People v. McQueen

Appeal by the defendant from a judgment of the County Court, Westchester County *697(Dachenhausen, J.), rendered July 30, 1985, convicting him of robbery in the first degree (11 counts), attempted sodomy in the first degree (3 counts), sodomy in the first degree (6 counts), rape in the first degree (5 counts), sexual abuse in the first degree (3 counts), criminal use of a firearm in the first degree (3 counts), menacing (3 counts) and attempted robbery in the first degree, upon a jury verdict, and imposing sentence. The appeal brings up for review the denial, after a hearing, of that branch of the defendant’s omnibus motion which was to suppress identification evidence.

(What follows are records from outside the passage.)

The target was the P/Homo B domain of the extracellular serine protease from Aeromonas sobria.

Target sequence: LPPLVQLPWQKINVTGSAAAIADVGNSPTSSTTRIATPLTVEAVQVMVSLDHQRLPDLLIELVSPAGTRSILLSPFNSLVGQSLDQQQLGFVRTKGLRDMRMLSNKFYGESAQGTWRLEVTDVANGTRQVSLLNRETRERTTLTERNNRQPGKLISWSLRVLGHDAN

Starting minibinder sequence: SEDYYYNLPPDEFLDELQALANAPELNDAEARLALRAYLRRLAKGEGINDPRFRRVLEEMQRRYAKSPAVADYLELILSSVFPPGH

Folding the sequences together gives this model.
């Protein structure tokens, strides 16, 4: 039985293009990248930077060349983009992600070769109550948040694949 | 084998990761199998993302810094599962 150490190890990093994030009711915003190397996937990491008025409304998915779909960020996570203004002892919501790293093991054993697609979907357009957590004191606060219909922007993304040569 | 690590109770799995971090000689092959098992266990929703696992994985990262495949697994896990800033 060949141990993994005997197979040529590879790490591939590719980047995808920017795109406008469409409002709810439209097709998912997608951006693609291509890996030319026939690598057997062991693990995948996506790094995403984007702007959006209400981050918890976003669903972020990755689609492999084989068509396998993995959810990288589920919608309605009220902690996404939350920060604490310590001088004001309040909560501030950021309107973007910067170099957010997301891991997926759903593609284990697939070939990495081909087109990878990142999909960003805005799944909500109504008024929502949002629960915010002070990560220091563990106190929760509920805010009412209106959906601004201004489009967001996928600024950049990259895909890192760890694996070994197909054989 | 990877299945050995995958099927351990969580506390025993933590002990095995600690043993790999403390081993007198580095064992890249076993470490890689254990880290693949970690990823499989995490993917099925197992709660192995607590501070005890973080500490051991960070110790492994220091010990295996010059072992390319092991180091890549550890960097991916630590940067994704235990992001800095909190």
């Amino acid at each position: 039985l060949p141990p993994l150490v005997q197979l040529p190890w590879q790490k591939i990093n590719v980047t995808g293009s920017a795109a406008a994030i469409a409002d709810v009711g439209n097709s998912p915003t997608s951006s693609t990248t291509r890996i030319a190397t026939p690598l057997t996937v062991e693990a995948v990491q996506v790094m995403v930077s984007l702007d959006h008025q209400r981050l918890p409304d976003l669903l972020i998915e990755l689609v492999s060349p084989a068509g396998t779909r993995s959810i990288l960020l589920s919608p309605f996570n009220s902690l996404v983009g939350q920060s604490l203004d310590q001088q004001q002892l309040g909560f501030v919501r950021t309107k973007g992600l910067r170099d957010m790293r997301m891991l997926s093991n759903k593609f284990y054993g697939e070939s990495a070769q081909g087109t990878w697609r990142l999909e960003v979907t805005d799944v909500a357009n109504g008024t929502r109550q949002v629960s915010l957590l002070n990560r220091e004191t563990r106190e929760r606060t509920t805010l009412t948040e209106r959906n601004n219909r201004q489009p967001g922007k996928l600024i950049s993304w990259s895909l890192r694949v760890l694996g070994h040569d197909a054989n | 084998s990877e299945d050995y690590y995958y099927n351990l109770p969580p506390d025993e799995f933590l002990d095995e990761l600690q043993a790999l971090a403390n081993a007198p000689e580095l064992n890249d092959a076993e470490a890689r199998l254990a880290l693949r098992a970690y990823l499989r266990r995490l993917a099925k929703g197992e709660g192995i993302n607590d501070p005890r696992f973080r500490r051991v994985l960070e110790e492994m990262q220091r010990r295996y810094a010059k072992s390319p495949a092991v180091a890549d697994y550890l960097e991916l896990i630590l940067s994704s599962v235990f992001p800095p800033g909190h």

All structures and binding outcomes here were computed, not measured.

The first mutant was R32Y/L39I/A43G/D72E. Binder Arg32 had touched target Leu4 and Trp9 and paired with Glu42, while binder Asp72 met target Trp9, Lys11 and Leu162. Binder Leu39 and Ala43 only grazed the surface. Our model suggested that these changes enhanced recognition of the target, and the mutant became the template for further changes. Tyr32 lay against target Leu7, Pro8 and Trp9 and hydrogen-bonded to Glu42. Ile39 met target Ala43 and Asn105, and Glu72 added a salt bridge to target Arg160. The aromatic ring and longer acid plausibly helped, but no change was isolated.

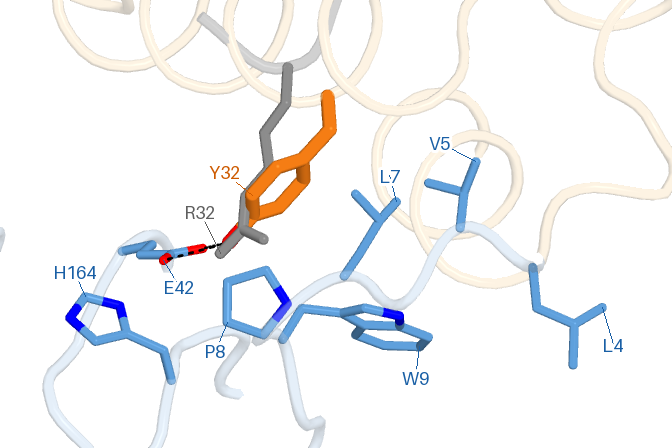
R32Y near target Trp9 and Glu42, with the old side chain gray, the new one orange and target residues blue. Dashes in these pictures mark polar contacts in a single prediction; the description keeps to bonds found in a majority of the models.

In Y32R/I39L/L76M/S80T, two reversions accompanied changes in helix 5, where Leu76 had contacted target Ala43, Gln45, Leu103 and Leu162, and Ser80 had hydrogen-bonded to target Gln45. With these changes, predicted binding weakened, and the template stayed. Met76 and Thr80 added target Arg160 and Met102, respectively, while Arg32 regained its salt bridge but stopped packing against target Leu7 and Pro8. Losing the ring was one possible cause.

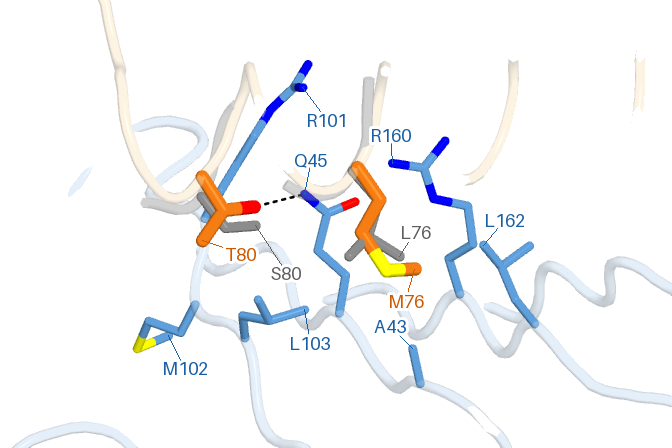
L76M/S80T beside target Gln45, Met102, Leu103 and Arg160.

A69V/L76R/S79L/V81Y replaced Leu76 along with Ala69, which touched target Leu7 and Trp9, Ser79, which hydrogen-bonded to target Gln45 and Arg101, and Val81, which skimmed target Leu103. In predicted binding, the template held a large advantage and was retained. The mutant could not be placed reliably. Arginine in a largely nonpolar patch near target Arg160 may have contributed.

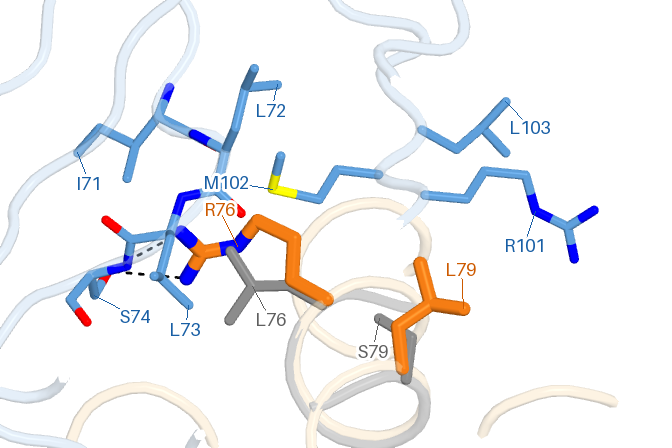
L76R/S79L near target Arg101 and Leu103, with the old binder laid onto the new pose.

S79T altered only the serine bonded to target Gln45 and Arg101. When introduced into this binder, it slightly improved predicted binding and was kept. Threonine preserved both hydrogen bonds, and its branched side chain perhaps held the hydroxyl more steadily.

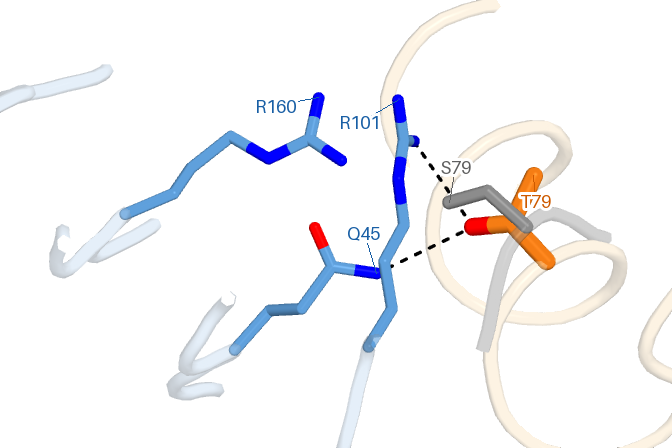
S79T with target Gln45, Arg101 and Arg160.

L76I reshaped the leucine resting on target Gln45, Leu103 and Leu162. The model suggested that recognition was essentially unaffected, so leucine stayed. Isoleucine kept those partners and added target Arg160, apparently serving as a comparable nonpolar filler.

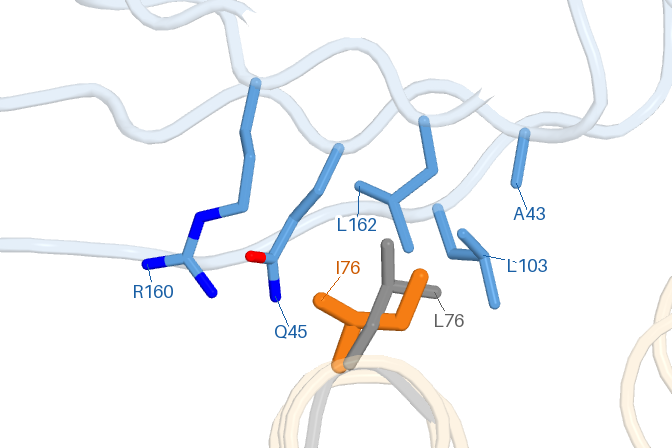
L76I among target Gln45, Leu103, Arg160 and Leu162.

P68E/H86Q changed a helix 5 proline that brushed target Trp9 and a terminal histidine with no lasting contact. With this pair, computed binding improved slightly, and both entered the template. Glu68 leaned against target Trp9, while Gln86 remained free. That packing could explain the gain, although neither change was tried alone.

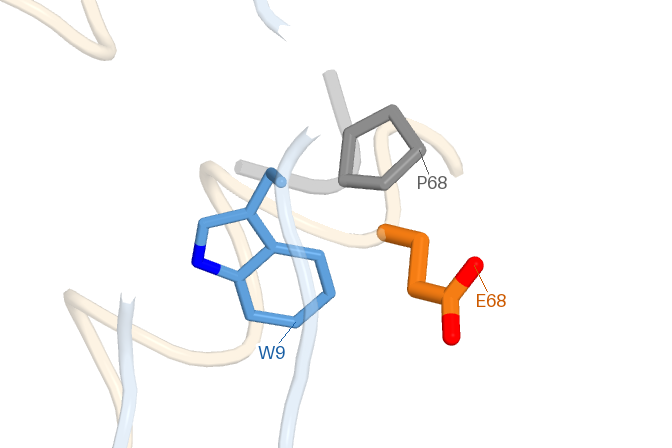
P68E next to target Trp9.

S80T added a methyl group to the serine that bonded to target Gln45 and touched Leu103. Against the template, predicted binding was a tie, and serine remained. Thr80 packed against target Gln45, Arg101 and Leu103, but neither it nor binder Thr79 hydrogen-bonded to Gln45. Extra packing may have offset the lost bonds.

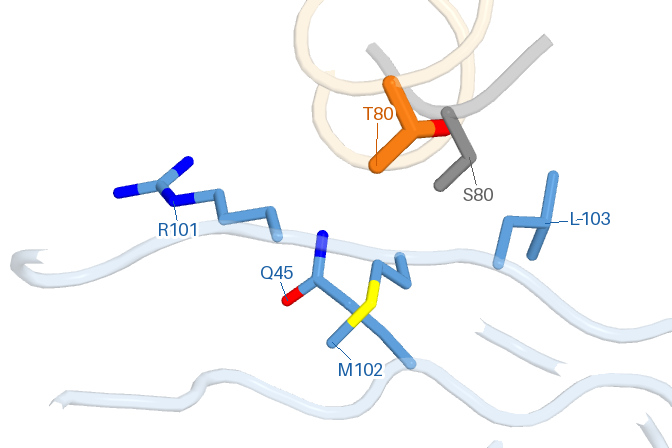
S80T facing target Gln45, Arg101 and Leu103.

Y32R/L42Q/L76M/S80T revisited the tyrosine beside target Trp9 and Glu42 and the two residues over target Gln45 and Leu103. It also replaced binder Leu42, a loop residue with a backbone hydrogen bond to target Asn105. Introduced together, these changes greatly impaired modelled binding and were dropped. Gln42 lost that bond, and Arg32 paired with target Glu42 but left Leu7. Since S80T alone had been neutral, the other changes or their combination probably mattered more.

Ordered that the judgment is affirmed.

Contrary to the defendant’s contention, the jury finding that he was the perpetrator of each of the six underlying sexual attacks, which involved a total of 12 teenage girls, was not against the weight of the evidence. Indeed, the evidence of guilt was overwhelming. While several of the victims were unable to select the defendant from lineups, at least one of the two victims involved in each incident positively identified the defendant as the perpetrator of the crimes in open court. These identifications were supported by the extended period of time involved in each incident, the face-to-face viewing of the defendant during the crimes by most of the victims, the positive identifications made by some of the victims during lineups and the evidence of clothing recovered from the defendant which matched clothing described by several of the victims. Resolution of issues of credibility, as well as the weight to be accorded to the evidence presented, are primarily questions to be determined by the jury, which saw and heard the witnesses (see, People v Gaimari, 176 NY 84, 91). Its determination should be accorded great weight on appeal and should not be disturbed unless clearly unsupported by the record (see, People v Garafolo, 44 AD2d 86, 88). Upon the exercise of our factual review power, we are satisified that the verdict was not against the weight of the evidence (see, CPL 470.15 [5]).

We agree with the defendant that the taint caused by a police officer who pointed out the defendant’s picture to a victim who was previously unable to identify the defendant was so impermissibly suggestive as to give rise to a very substantial likelihood of irreparable misidentification (see, Simmons v United States, 390 US 377, 384; People v Jones, 125 AD2d 333). Since the People failed to establish by clear and convincing evidence that the victim had an independent basis upon which to make an in-court identification, she should have been precluded from doing so (see, People v Malloy, 55 *698NY2d 296, 300, cert denied 459 US 847; People v Adams, 53 NY2d 241). However, in light of the overwhelming evidence of the defendant’s guilt, which included the properly-admitted in-court identification made by the other victim of that incident, the error was harmless beyond a reasonable doubt (see, People v Owens, 74 NY2d 677; People v Crimmins, 36 NY2d 230).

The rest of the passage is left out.